Other featured vocalists rotated across the performance, each one building new bridges between Camo & Krooked’s drum & bass backbone and Strauss’ ageless compositions. At multiple points, the Carinthian Drum Corps from the Austrian town of St. Veit an der Glan appeared, snapping into tight formations and doubling down on the rhythm section.

Like Kovacs, the drumline also made a surprise appearance from the center of the crowd, placing the audience at the heart of the performance. A pair of dancers, Cat and Leon V, joined the stage as well, threading movement through the music in a way that mirrored the shifts between genres.
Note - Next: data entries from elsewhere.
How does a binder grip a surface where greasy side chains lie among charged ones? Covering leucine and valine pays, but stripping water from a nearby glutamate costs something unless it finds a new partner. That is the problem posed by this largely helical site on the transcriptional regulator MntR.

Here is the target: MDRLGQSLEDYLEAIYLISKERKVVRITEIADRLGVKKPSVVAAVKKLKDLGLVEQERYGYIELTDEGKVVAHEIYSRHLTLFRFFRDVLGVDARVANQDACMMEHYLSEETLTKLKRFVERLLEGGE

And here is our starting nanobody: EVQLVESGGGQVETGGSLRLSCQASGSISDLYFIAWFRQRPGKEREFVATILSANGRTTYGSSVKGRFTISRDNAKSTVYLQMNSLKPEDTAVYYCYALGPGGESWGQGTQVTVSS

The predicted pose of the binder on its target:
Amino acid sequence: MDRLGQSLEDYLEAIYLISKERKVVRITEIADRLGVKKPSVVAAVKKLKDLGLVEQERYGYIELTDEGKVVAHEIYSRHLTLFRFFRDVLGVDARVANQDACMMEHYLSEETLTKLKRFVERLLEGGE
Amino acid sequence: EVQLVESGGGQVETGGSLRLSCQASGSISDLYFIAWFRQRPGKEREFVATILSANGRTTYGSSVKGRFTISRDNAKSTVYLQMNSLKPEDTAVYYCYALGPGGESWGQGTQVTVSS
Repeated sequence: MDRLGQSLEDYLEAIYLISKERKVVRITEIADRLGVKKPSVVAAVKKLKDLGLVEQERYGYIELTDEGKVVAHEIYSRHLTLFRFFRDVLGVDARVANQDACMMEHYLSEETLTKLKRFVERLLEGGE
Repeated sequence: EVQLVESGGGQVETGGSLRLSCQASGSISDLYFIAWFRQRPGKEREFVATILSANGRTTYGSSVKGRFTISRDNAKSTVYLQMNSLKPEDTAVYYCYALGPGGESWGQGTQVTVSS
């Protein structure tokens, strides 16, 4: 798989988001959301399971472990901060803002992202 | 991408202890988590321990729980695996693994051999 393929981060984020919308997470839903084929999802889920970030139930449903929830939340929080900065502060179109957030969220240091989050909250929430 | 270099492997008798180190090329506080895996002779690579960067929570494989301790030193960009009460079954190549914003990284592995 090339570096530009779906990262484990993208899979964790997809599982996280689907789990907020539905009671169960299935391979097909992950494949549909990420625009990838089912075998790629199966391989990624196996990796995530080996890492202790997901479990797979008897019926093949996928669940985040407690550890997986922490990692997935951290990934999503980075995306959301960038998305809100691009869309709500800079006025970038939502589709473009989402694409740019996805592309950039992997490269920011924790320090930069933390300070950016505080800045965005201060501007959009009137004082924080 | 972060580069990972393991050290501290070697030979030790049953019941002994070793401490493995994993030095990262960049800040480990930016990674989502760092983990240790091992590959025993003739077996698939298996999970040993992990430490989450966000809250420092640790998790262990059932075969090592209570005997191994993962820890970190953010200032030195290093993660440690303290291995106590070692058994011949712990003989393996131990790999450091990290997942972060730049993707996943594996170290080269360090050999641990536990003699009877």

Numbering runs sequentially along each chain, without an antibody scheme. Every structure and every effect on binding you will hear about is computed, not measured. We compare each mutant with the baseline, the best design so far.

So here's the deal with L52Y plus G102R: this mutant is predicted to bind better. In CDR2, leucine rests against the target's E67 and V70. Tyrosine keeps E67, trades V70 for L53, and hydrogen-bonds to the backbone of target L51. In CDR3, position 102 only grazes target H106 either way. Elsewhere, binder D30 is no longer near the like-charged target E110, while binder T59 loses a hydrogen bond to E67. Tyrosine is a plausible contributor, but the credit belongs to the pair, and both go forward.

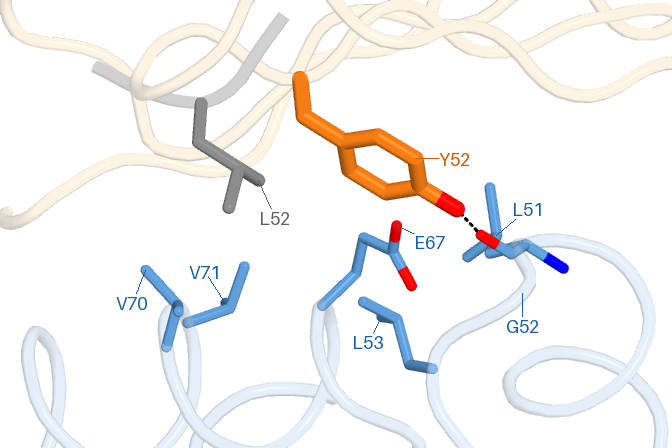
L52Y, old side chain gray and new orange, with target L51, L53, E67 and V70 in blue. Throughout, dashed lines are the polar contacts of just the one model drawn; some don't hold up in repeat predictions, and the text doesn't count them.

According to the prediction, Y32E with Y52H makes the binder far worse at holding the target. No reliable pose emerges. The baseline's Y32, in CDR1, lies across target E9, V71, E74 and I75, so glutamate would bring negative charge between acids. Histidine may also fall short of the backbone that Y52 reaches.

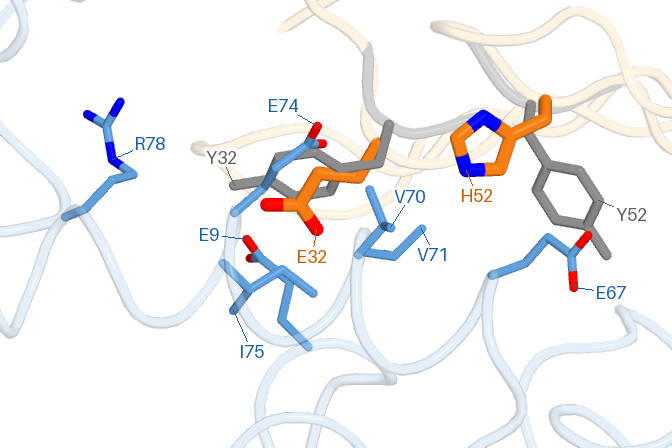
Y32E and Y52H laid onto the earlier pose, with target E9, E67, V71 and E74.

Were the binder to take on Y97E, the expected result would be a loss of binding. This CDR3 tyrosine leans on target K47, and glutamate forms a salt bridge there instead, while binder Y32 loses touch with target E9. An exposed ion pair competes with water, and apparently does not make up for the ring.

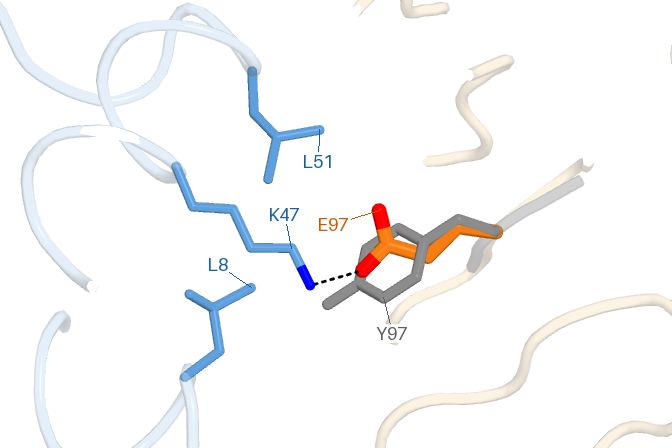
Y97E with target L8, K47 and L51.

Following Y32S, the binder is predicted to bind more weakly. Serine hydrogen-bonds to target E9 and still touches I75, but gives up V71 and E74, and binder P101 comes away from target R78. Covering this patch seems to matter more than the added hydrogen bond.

The visual design of the show served as an extension of the performance itself, adding dimension to deepen the connection between what was heard and what was seen. A towering screen stretched behind the orchestra, cycling through animated textures, color washes and abstract shapes that shifted with each movement.

Camo & Krooked and Christian Kolonovits seen during the Red Bull Symphonic – Johann Strauss 2025 Edition at Wiener Konzerthaus, Vienna, Austria on September 18th, 2025.
Credit: Matthias Heschl/Red Bull

Strobes swathed the golden Strauss head in light, shifting its expression with each hue. Every visual choice was tuned to support the emotional weight of the music, amplifying moments of pressure, calm or release without ever pulling focus from the players.

By the time the V.O.I.C.E Choir delivered the crowning finale of “Sientelo,” it seemed the performance couldn’t crescendo any higher. Whether you were in the Konzerthaus or watching online, you were dialed into a rare evening built for any generation of music fans and impactful enough to leave something behind for the next.

For those who missed it in person, the full performance will stream on Red Bull TV starting October 7th with a television premiere following on October 25th on ServusTV, the exact day of Strauss’ 200th birthday.